Being in a bicycle accident will happen. That’s an unfortunate byproduct of living an active life. When we go out, there is always a little bit of risk. We may fall, we may bump into something, we may stub our toe. On the more severe end of this are accidents that are inflicted on us. It’s scary when we do not have control over the situation. It’s scary to think that something can happen to us that severely impedes our day to day life and activities. One such event is a bicycle accident. If you’ve been on a bicycle, most likely you’ve fallen off of a bicycle. It hurts, doesn’t it? Those are the growing pains of having to learn a new skill. But if you’re an avid cyclist, you’ve most likely also encountered or heard about some pretty gnarly bicycle accidents on the road. We’ve seen them on the news. We’ve seen them in movies. They’re not fun. They’re often very dangerous, and there is always a sense of diffused liability.
If you’ve been in an bicycle accident you must recover as soon as possible. That may be easier said than done, but after an accident, there are steps you can take to speed up the process. Here we will check out the best practices you can employ to get back to your feet and get back on the road after a cycling accident.
Get What Is Owed To You
The most important thing you can do for yourself is to make sure that you have the funding necessary to get treatment. If someone hits you, liability should be placed on them. Motor vehicles are dangerous, especially if you’re a cyclist. So when something goes wrong and assuming you were following the rules, how can it be your fault? First, find a good lawyer to fight for you and your right to have those hospital bills paid. There’s no use in delaying treatment because you need to get the insurance straightened out and the hospital may reject you. That’s a nightmare. Get protection, get representation, and make sure you get the best treatment that is available to you.
Stick To The Treatment Plan
Next, you need to stick to the doctor’s treatment plan. There’s this idea among active and independent people that what the doctor says is just a suggestion. This may ultimately be true, but it’s true in the age way a lawyer’s advice is true. There are years of experience backing this opinion and following it would ensure you get the fastest recovery. So if the doctor says to stay off of the bicycle for 6 weeks, stay off of the bike for six weeks.
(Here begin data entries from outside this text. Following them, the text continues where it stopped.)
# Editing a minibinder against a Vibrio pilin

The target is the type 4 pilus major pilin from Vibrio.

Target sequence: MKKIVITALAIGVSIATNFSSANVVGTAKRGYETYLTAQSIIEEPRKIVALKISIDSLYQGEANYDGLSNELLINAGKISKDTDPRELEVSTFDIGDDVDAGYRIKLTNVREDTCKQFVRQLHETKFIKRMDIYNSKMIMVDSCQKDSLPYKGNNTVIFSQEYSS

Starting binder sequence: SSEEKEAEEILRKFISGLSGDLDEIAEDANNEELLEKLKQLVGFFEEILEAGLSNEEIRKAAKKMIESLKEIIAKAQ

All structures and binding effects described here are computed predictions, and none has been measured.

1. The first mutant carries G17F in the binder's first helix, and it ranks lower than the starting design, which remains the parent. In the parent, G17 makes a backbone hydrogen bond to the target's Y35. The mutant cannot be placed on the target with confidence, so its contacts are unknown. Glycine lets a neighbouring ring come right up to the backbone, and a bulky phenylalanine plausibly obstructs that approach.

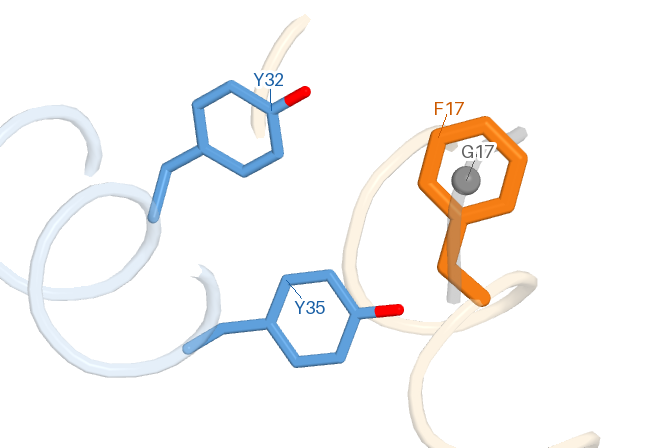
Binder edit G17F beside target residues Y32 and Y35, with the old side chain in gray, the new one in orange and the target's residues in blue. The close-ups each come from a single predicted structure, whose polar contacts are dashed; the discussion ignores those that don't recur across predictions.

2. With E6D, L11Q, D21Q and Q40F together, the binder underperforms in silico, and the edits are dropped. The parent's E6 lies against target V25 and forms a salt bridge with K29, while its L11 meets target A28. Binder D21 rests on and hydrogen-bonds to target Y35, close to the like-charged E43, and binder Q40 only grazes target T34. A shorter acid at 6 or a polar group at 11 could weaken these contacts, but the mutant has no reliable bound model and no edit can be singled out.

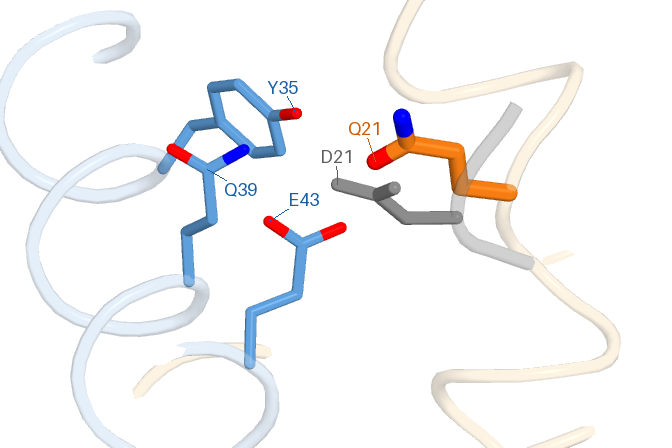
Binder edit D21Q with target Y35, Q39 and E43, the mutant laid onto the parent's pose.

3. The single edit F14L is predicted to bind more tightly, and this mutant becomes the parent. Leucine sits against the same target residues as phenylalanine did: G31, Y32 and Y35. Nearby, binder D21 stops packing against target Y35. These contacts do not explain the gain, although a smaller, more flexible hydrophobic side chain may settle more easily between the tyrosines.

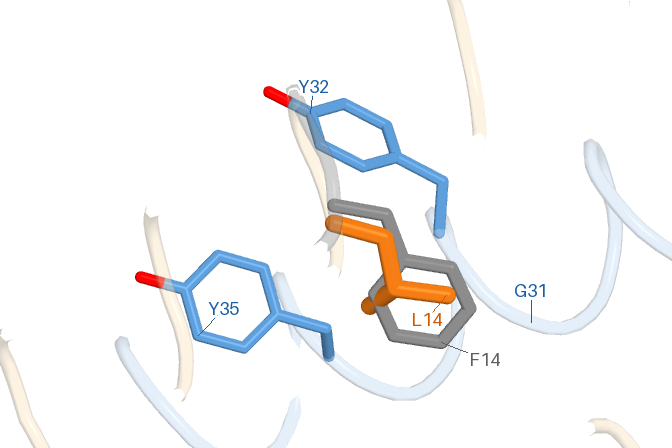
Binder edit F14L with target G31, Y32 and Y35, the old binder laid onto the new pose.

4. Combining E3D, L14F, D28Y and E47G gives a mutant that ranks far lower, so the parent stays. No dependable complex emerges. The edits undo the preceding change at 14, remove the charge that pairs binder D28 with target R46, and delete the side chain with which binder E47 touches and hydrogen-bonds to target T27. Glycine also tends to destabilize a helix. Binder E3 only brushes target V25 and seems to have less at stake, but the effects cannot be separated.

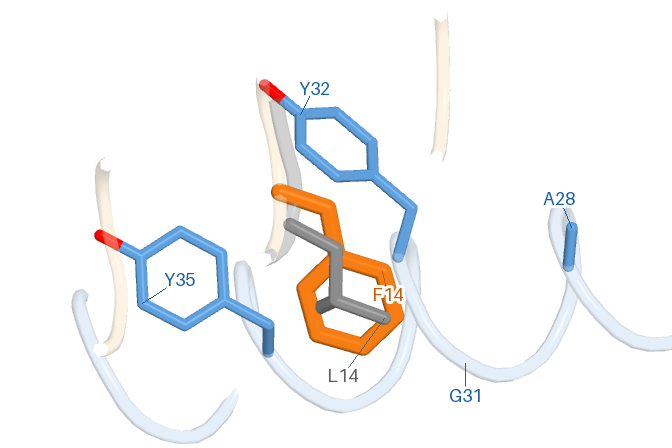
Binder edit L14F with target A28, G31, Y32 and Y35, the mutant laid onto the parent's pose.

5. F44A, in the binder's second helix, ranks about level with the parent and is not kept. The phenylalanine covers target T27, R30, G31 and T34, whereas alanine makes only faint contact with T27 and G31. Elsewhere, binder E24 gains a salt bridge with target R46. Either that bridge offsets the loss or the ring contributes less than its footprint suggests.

If the doctor says to immobilize a limb for a few weeks, do so. These instructions come from an assessment that tells a doctor how well you can recover. You may feel as if you’re Wolverine and can regenerate at an instant. You might think you’re invincible, or you’re like your old yet strong grandma—indestructible. That’s all well and good. The expert bike lawyers at Pocrass & De Los Reyes advise that you don’t play around with your doctor’s instructions, as the doctor has objective insights on whether you are capable. If you do not adhere, this could even cause you legal issues down the road – listen to your doctor, period.
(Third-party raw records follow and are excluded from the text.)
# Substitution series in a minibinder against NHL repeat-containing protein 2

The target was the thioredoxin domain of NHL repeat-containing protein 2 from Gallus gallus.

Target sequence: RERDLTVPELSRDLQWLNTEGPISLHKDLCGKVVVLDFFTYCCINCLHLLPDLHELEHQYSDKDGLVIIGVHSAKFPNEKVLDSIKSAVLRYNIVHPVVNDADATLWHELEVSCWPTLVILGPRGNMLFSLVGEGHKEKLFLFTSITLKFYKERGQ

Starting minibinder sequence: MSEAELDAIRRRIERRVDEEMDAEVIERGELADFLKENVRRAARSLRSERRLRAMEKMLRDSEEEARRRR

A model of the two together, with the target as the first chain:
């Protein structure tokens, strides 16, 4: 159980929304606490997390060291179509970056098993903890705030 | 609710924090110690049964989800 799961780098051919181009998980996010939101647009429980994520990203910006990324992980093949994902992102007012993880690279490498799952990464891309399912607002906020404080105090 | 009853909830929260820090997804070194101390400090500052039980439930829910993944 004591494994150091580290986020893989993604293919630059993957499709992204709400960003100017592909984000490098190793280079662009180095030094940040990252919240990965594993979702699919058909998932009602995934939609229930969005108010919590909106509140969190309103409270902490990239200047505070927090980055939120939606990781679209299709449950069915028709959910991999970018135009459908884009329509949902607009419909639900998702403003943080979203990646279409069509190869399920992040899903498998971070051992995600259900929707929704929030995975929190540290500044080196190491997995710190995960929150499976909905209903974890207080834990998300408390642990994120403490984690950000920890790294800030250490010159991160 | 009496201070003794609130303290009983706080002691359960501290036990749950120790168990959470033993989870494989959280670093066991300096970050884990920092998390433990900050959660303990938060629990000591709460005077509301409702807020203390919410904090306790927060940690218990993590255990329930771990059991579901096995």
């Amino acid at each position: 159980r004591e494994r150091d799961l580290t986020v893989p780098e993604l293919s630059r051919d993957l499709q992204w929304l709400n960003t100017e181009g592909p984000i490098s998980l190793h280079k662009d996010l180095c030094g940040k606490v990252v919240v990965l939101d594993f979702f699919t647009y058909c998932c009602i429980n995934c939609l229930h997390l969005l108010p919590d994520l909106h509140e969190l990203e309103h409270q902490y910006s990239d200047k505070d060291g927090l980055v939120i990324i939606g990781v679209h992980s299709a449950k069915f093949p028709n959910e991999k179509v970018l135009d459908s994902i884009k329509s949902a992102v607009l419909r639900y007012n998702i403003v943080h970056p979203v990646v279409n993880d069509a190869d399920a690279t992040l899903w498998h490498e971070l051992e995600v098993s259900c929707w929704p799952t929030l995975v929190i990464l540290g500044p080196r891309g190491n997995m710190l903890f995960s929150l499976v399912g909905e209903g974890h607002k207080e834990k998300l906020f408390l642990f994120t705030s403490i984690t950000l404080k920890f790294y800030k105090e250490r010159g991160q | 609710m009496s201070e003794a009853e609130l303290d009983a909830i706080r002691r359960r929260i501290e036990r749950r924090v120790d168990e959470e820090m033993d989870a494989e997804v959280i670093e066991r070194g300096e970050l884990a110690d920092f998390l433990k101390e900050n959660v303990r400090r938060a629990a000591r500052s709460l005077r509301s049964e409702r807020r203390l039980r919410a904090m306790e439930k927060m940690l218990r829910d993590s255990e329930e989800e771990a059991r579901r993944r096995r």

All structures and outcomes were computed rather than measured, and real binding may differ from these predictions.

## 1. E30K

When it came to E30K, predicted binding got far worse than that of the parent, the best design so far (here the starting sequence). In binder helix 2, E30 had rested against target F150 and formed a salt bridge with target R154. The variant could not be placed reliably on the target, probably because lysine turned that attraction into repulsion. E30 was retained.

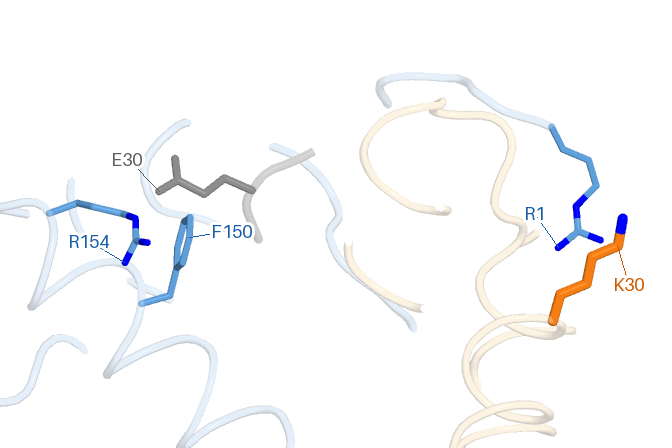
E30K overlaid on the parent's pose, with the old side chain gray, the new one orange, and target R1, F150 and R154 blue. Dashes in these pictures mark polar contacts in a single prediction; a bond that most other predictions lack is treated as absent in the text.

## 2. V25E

Recovery Nutrition for Bicycle Accident
When you’re recovering, you need to follow an increase in calories while maintaining a good balance of nutrition. Think of recovery nutrition like a “clean bulk”. If you’ve ever wanted to put on muscle, you know that you should be around 500 calories over your basal metabolic rate. This ensures muscular hypertrophy and adequate in a normal individual exercising. Recovering from a bicycle accident is not much different. You need to make up for the increase in demand and stress by eating a clean diet over your normal calories. This doesn’t mean you need a dietitian. Of course, the hospital will have its guidelines.
But once you get home, stick to higher protein, moderate carbohydrates, lower fat, and plenty of sleep. Couple that with adequate amounts of water and vegetables and tubers to cover micronutrient needs and you should be fine. Yes, there’s a fad going around that says carbs are the enemy. This doesn’t apply in an injured state. Of course, this protein demand (also known as nitrogen balance) must be cleared by your doctor. Let them know you’re planning on eating for recovery. They will appreciate your active interest in your health instead of the typical combative: “don’t tell me what to do” attitude that most patients have.
Recovering from a bicycle accident takes time and a lot of effort. Yes, staying still and not doing anything so that your body can recover is hard work. You may need physical therapy. You may not need anything. All of it is designed by professionals who are there to help. All you have to do is follow it as close as you can, and you’ll be fine.